2. High transmission efficiency. Because the meshing part adopts rolling meshing, the general first-level transmission efficiency is 90%-95%.
3. Compact structure, small size and light weight. Compared with ordinary cylindrical gear reducer, the volume can be reduced by 1/2–2/3.
4. Fewer failures and long life. The main transmission engaging parts are made by grinding bearing steel, so the mechanical properties and wear resistance are good, and because it is rolling friction, it has fewer failures and long life.
5. Smooth and reliable operation. Due to the multi-tooth meshing during the transmission process, it runs smoothly and reliably with low noise.
6. Convenient disassembly and assembly, and easy maintenance.
7. Strong overload capacity, impact resistance, small moment of inertia, suitable for frequent starting and forward and reverse rotation.
The entire transmission device of the planetary cycloid reducer can be divided into three parts: input part, deceleration part, and output part; according to the structure, it is divided into four types: horizontal, vertical, direct connection, and double shaft type.

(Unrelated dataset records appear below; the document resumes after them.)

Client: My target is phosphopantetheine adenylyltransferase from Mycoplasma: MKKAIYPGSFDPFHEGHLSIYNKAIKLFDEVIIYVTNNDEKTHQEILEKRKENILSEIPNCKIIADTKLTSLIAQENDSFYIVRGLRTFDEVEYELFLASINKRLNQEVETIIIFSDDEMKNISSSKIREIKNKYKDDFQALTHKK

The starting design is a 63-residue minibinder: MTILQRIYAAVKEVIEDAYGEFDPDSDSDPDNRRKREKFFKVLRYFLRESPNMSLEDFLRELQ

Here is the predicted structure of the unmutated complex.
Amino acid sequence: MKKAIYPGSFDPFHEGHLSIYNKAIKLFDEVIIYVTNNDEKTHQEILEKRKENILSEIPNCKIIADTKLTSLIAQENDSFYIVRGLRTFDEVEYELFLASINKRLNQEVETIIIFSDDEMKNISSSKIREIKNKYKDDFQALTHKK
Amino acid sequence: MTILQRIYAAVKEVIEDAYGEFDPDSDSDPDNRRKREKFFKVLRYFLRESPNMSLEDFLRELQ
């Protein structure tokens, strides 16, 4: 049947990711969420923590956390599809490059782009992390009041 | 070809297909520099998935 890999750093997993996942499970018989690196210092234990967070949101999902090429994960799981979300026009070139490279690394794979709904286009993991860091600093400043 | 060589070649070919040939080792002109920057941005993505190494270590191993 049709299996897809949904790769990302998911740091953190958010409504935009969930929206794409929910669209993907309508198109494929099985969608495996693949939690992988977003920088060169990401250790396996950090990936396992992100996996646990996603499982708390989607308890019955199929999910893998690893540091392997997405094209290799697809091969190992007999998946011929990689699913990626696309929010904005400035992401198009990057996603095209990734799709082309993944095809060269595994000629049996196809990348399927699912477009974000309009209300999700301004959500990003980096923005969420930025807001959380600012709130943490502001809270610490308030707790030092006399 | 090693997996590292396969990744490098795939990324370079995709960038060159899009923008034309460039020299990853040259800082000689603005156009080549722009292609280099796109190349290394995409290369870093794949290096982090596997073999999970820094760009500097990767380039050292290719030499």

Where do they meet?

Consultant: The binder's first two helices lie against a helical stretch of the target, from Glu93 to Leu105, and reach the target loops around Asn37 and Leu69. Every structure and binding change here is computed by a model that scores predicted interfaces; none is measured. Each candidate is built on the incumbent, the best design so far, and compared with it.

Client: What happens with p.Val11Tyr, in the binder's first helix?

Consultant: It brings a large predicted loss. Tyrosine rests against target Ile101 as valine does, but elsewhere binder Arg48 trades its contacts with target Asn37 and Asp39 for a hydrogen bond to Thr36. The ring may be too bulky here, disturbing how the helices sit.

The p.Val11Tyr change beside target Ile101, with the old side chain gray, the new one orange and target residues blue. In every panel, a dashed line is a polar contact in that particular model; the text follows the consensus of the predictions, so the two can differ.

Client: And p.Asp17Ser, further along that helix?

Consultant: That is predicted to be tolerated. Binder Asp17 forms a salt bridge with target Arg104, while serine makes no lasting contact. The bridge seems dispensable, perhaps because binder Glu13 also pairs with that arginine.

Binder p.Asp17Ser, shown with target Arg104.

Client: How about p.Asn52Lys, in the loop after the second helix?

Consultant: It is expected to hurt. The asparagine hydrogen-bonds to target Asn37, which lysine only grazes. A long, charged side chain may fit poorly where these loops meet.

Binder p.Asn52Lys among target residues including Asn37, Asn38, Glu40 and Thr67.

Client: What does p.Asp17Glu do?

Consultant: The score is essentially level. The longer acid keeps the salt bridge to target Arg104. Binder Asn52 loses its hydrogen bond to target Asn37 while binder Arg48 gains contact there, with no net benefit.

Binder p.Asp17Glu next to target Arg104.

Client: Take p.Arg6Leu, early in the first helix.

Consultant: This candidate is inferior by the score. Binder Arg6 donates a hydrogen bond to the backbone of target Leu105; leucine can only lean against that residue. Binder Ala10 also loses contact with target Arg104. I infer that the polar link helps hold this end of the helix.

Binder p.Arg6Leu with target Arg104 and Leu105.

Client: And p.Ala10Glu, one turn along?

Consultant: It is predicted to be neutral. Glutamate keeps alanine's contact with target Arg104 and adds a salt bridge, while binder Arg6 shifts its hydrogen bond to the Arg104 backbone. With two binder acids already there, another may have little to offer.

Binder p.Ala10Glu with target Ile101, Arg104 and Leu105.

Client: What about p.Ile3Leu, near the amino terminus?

A double eccentric sleeve with a displacement of 180° is installed on the input shaft. Two roller bearings are installed on the eccentric sleeve to form an H mechanism. The center holes of the two cycloids are the raceways of the arm bearings on the eccentric sleeve. The cycloidal gear meshes with a set of circularly arranged needle gears on the needle gear to form a small tooth difference internal meshing reduction mechanism. (In order to reduce friction, in a reducer with a small reduction ratio, the needle teeth are equipped with needle gear sleeves ).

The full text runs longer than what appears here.